• _INSTRUCTIONS FOR THE TASK_
Return the listing exactly as it appears, but strip out the images.

• _GIVEN ENTRIES_
►

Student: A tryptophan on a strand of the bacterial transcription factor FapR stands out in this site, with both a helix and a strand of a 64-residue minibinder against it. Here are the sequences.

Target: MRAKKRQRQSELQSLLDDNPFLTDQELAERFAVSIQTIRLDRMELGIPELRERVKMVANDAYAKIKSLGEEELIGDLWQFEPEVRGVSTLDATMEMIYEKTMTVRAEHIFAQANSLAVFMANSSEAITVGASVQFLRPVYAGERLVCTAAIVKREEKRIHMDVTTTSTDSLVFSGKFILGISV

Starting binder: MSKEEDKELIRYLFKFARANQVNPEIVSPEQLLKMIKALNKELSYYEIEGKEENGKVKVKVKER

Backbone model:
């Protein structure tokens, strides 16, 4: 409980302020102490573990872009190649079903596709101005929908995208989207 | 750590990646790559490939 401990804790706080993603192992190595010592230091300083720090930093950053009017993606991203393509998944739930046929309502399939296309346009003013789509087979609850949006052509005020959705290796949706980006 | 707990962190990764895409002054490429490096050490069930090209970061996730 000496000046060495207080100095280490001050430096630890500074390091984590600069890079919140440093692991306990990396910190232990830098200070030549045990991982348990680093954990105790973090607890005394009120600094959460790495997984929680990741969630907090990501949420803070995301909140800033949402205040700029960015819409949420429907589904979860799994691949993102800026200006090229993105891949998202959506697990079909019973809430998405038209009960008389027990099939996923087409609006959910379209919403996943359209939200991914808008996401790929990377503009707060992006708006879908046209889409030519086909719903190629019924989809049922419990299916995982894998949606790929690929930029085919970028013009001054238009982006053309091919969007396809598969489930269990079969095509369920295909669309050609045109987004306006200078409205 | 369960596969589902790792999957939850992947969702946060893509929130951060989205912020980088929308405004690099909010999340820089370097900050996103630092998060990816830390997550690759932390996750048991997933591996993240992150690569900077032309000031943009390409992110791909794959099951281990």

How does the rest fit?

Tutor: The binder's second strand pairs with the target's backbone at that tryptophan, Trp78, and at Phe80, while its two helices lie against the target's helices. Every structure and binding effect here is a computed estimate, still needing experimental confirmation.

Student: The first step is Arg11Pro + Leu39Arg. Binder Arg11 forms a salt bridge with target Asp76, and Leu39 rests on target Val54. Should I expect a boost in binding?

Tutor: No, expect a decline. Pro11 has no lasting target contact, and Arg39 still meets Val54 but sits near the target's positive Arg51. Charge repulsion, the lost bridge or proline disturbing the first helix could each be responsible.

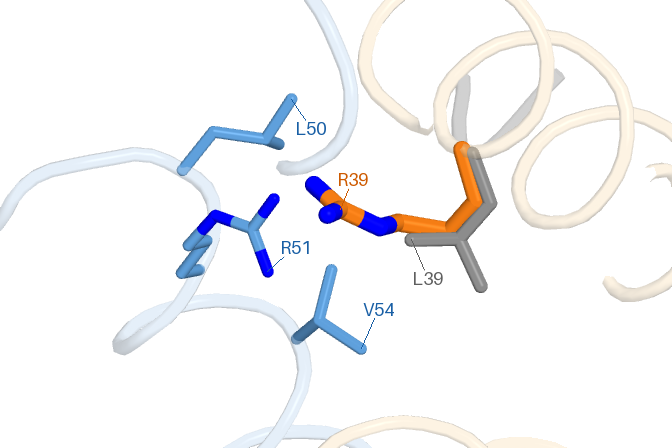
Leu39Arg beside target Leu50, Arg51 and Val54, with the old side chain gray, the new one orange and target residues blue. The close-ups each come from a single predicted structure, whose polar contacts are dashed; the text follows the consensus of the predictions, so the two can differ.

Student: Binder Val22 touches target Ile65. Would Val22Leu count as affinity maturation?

◄

• _RESULT BELOW_
Student: A tryptophan on a strand of the bacterial transcription factor FapR stands out in this site, with both a helix and a strand of a 64-residue minibinder against it. Here are the sequences.

Target: MRAKKRQRQSELQSLLDDNPFLTDQELAERFAVSIQTIRLDRMELGIPELRERVKMVANDAYAKIKSLGEEELIGDLWQFEPEVRGVSTLDATMEMIYEKTMTVRAEHIFAQANSLAVFMANSSEAITVGASVQFLRPVYAGERLVCTAAIVKREEKRIHMDVTTTSTDSLVFSGKFILGISV

Starting binder: MSKEEDKELIRYLFKFARANQVNPEIVSPEQLLKMIKALNKELSYYEIEGKEENGKVKVKVKER

Backbone model:
């Protein structure tokens, strides 16, 4: 409980302020102490573990872009190649079903596709101005929908995208989207 | 750590990646790559490939 401990804790706080993603192992190595010592230091300083720090930093950053009017993606991203393509998944739930046929309502399939296309346009003013789509087979609850949006052509005020959705290796949706980006 | 707990962190990764895409002054490429490096050490069930090209970061996730 000496000046060495207080100095280490001050430096630890500074390091984590600069890079919140440093692991306990990396910190232990830098200070030549045990991982348990680093954990105790973090607890005394009120600094959460790495997984929680990741969630907090990501949420803070995301909140800033949402205040700029960015819409949420429907589904979860799994691949993102800026200006090229993105891949998202959506697990079909019973809430998405038209009960008389027990099939996923087409609006959910379209919403996943359209939200991914808008996401790929990377503009707060992006708006879908046209889409030519086909719903190629019924989809049922419990299916995982894998949606790929690929930029085919970028013009001054238009982006053309091919969007396809598969489930269990079969095509369920295909669309050609045109987004306006200078409205 | 369960596969589902790792999957939850992947969702946060893509929130951060989205912020980088929308405004690099909010999340820089370097900050996103630092998060990816830390997550690759932390996750048991997933591996993240992150690569900077032309000031943009390409992110791909794959099951281990």

How does the rest fit?

Tutor: The binder's second strand pairs with the target's backbone at that tryptophan, Trp78, and at Phe80, while its two helices lie against the target's helices. Every structure and binding effect here is a computed estimate, still needing experimental confirmation.

Student: The first step is Arg11Pro + Leu39Arg. Binder Arg11 forms a salt bridge with target Asp76, and Leu39 rests on target Val54. Should I expect a boost in binding?

Tutor: No, expect a decline. Pro11 has no lasting target contact, and Arg39 still meets Val54 but sits near the target's positive Arg51. Charge repulsion, the lost bridge or proline disturbing the first helix could each be responsible.

Leu39Arg beside target Leu50, Arg51 and Val54, with the old side chain gray, the new one orange and target residues blue. The close-ups each come from a single predicted structure, whose polar contacts are dashed; the text follows the consensus of the predictions, so the two can differ.

Student: Binder Val22 touches target Ile65. Would Val22Leu count as affinity maturation?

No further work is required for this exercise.